Does Iodine Deficiency Mean Cancer?
At this point, we either see what's going on with cancer, or we'll most likely never figure out what's going on in the world around us. But once we understand what the body is trying to do with proper building blocks via food and environment, we just want to figure out which nutrients are most likely going to give us a hand.
The 97.6% Study
Although its test pool was very small, 85 people is still a lot of people. When a group of cancer patients had their iodine levels tested, 97.6% of them were iodine deficient.
The breakdown: 88.1% severe deficiency, 7.1% mild, 2.4% moderate — totaling 97.6% deficient across the board.
They based iodine deficiency on a World Health Organization standard for amounts of iodine excreted in the urine. Very few people are studying iodine, but now they supposedly know how little we need? The RDA is based on preventing goiter, one of many iodine deficiency symptoms.
Tissue Receptors and Cancer Risk
Some researchers think that iodine deficiency might also increase the risk of other cancers such as prostate, breast, endometrial, and ovarian cancer.

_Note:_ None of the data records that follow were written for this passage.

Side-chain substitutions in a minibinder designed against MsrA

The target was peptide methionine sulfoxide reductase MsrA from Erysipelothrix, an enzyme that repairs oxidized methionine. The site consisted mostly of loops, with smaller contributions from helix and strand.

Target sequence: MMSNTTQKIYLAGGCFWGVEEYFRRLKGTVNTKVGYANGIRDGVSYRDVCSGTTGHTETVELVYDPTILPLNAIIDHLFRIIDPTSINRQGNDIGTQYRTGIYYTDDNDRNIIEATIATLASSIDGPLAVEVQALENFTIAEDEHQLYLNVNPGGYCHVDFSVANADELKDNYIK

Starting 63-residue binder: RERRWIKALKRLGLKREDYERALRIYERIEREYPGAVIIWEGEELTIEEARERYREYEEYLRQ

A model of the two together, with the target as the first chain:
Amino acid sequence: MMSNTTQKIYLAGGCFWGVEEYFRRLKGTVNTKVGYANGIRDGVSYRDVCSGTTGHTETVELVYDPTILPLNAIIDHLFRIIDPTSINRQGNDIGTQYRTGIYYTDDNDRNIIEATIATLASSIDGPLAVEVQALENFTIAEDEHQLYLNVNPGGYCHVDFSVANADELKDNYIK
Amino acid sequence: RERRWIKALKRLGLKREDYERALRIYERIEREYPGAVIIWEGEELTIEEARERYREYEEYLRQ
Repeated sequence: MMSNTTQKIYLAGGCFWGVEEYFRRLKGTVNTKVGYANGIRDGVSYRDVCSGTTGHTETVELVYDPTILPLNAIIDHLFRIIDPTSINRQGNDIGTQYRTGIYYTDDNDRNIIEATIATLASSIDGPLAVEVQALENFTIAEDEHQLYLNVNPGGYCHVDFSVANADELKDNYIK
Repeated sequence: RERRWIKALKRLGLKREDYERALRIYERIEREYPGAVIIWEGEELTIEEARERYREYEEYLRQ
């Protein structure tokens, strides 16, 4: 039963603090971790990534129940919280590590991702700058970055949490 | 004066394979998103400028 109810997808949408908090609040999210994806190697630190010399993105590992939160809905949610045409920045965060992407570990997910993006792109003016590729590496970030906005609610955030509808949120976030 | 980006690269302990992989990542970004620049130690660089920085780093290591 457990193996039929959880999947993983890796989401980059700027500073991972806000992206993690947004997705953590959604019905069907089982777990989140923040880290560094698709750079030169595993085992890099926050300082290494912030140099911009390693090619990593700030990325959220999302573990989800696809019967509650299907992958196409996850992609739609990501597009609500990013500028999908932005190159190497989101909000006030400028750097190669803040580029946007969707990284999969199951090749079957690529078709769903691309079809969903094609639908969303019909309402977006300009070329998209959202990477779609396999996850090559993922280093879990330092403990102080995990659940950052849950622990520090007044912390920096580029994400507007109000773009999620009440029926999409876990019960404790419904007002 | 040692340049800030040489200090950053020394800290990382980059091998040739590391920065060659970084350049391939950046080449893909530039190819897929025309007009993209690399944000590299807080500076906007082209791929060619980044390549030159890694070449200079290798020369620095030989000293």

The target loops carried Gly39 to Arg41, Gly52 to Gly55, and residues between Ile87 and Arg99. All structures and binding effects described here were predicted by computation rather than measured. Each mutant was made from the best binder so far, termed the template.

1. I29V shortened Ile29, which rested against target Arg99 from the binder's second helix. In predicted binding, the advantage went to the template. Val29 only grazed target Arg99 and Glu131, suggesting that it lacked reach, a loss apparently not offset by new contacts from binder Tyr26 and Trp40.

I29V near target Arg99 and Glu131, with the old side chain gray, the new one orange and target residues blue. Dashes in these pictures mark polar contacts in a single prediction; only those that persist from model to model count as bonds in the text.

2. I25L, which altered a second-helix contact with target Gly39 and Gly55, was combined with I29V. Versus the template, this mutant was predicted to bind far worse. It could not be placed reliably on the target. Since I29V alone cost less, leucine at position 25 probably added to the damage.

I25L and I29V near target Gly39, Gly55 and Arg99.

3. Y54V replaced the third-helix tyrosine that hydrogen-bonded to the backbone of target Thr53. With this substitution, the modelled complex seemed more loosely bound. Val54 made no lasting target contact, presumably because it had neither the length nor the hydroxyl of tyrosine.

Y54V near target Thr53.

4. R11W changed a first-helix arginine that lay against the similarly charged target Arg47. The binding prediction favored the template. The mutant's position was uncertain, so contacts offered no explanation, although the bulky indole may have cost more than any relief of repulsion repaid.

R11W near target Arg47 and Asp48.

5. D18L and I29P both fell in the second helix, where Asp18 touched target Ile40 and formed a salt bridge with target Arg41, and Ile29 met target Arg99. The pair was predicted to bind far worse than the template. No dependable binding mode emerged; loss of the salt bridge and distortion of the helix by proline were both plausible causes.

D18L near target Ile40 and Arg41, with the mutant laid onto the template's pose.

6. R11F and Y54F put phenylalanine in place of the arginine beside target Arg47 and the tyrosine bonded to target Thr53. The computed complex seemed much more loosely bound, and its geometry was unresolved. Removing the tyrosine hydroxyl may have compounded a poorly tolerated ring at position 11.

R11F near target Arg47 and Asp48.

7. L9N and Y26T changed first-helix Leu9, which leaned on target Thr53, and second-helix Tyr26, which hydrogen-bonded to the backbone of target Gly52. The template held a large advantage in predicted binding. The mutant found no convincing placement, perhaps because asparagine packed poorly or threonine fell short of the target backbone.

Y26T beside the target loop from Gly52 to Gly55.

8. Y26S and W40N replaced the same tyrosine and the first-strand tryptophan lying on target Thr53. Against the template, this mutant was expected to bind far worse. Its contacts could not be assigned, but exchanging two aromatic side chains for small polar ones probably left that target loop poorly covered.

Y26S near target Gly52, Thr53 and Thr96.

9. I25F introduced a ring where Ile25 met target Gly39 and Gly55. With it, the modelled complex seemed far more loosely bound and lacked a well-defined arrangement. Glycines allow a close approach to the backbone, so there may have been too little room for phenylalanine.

The prostate has thyroid hormone receptors, just like three other types of tissue associated with increased cancer risk due to iodine deficiency.
Research indicates iodine deficiency may play a role in ovarian, breast, endometrial and prostate cancers. These tissues all depend on proper thyroid hormone signaling, which depends on adequate iodine.
Heart Hormones and Cancer
Heart hormones may treat cancer. Iodine helps us regulate hormones. This connection between hormonal regulation and cancer protection keeps showing up across the research.
Synthetic vitamin A helps radioactive iodine into prostate cancer cells. But maybe restoring our vitamin A levels with nutritional balancing and allowing iodine into cells naturally would be a better route?
The Bigger Picture
Cancer, like most chronic conditions, doesn't develop in isolation. It develops in bodies that have been depleted of essential nutrients for years or generations. Iodine is one critical piece — but so are selenium, magnesium, vitamin C, and the dozens of other nutrients that allow the body to function, detoxify, and repair.
The research connecting iodine deficiency to cancer isn't a prescription — it's a signal that the body needs its building blocks back.